De Cesena preformed his ritual of the cross and placed one finger beneath a fresh green leaf on the child’s abdomen. Bile burning her throat, Antonia rose to stop him, 

“Please,” she whispered, “Don’t hurt it.” The Cardinal pushed his finger further beneath the leaf, pinched it with his thumb and pulled. As if he were skinning the child alive the infant opened its green mouth and screamed with such rancor the windows of the flat cracked like ice.

Antonia collapsed against the window. She needed to breath. Below the patchwork city teamed with money spending patrons. Crowds gathered around a troll fighting a strong man with a nail-spiked club. Four scaled Xaninos with silvery hair writhed naked against poles dug into the ground. People lined up and down the piazza, reals clutched in their fists; the toll to live a nightmare. She looked up. 
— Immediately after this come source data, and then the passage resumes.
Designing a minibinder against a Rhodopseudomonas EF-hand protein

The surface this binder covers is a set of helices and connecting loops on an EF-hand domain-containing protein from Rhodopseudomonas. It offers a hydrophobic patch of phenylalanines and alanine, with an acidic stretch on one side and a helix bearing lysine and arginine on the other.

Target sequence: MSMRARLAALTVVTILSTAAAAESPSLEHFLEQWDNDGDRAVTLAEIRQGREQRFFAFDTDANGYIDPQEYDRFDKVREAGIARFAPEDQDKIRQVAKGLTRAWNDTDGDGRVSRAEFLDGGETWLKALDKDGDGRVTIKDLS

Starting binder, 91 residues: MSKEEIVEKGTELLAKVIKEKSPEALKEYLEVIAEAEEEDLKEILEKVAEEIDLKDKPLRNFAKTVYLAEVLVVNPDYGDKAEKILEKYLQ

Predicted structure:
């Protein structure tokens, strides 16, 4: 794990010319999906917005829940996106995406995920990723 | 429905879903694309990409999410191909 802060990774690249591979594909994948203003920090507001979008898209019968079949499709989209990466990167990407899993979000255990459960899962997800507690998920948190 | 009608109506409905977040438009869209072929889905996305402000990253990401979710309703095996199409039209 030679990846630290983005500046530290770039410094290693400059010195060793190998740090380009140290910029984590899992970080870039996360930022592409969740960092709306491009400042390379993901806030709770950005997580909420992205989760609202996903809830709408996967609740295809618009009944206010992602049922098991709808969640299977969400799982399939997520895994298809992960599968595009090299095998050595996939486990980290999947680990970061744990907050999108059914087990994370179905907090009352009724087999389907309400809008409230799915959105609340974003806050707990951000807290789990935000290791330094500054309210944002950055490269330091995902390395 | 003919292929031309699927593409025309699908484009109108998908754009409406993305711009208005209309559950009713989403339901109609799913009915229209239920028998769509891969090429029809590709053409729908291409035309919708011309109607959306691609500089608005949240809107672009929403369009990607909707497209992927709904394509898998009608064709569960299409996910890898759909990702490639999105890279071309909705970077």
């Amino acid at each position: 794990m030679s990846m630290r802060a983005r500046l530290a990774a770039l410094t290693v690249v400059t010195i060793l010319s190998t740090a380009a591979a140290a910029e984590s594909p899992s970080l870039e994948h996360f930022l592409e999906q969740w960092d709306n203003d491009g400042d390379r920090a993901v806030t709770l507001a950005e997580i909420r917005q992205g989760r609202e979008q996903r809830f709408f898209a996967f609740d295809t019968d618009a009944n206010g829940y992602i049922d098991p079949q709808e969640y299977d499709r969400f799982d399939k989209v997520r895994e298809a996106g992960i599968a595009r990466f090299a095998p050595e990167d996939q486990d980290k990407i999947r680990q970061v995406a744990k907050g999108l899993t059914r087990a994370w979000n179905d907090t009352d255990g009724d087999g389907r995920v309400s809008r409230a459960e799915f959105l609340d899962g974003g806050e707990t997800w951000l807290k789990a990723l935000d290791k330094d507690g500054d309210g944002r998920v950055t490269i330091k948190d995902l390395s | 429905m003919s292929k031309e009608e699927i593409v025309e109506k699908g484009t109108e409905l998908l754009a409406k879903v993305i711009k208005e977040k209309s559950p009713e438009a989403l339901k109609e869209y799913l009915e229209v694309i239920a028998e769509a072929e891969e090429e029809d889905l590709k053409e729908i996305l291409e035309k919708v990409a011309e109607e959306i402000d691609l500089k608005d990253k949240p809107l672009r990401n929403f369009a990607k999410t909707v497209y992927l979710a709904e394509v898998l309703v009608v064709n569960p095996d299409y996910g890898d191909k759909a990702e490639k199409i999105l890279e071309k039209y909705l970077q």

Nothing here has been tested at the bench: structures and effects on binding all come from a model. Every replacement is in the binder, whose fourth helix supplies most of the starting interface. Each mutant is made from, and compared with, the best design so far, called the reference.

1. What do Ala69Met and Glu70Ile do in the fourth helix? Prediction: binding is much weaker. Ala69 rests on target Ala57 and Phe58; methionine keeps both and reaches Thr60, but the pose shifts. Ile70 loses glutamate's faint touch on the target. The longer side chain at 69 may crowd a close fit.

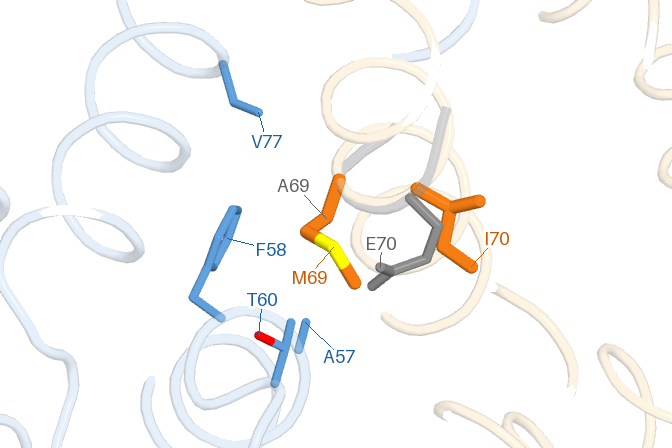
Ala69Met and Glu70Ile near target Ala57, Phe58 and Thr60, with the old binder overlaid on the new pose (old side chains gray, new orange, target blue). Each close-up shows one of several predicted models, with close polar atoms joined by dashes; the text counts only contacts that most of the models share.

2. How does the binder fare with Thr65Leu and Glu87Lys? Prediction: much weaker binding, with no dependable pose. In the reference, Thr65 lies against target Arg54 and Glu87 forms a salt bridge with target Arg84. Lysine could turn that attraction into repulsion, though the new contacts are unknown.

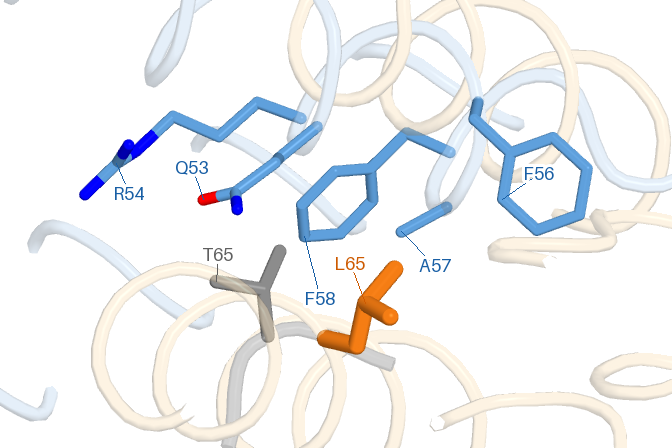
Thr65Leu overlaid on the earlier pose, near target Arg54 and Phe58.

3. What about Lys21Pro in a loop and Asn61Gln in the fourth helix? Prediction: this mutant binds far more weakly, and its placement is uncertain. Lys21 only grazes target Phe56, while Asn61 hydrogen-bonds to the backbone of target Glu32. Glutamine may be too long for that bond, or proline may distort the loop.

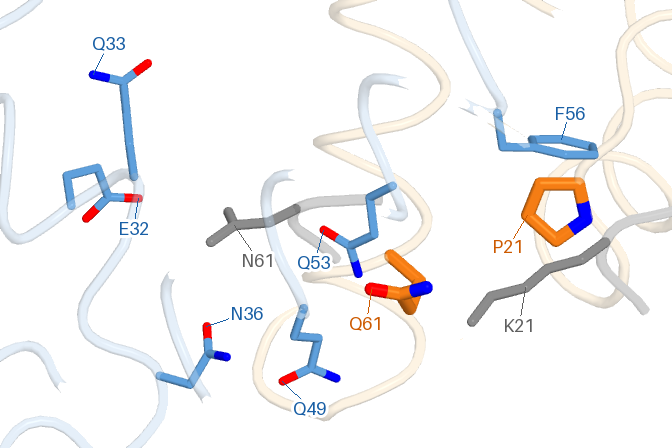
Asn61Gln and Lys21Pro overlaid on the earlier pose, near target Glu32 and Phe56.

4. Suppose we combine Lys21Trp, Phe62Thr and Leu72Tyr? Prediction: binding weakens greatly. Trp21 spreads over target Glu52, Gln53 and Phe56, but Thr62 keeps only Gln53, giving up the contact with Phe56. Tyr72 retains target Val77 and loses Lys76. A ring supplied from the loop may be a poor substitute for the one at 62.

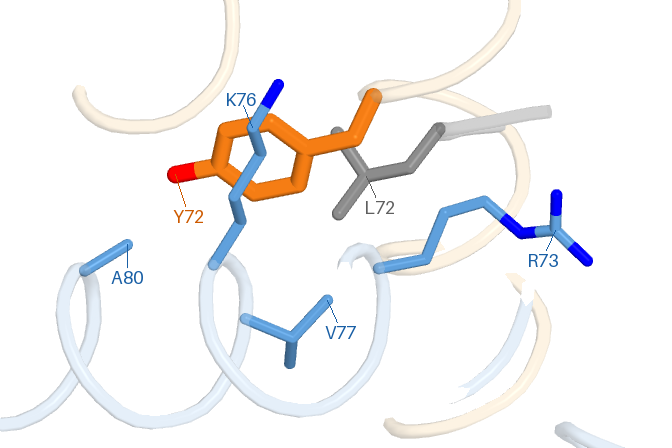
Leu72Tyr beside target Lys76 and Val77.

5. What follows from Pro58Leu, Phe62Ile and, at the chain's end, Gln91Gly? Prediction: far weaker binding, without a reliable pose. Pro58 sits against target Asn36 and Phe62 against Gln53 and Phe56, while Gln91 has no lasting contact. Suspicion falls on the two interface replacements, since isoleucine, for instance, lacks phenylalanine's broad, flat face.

“He’s been switched,” she whispered, thinking of the distant square in the darkness. The open window at the back of the room. “They took him.” Gasping, she fought against her husband’s arms, pointing toward the canvas tents below. “A changeling....” The Cardinal examined the strange thing again, this time positioning himself at a table in the sunlit kitchen to get a proper look. “The gypsies...” Antonia pushed out the windows, opening the flat to the street below. The cardinal carried the child to the stove. 

“He must be destroyed.” 

“No,” Antonia screamed, lunging for the boy, “Let me take him to the gypsies.” 

“He’s a minion of hell.” 

“It’s the only explanation. Maybe they will switch him back.” Antonia snatched the child from the Cardinals’ arms, careful not to disturb his little leaves. The Cardinal clasped her wrist in his talon like hand. Blood rushed to her cheeks. She clung to the boy with one arm, and knelt as best she could. “Please.” She begged. “Please...” Below the music continued. De Cesena’s attention was pulled to the window. 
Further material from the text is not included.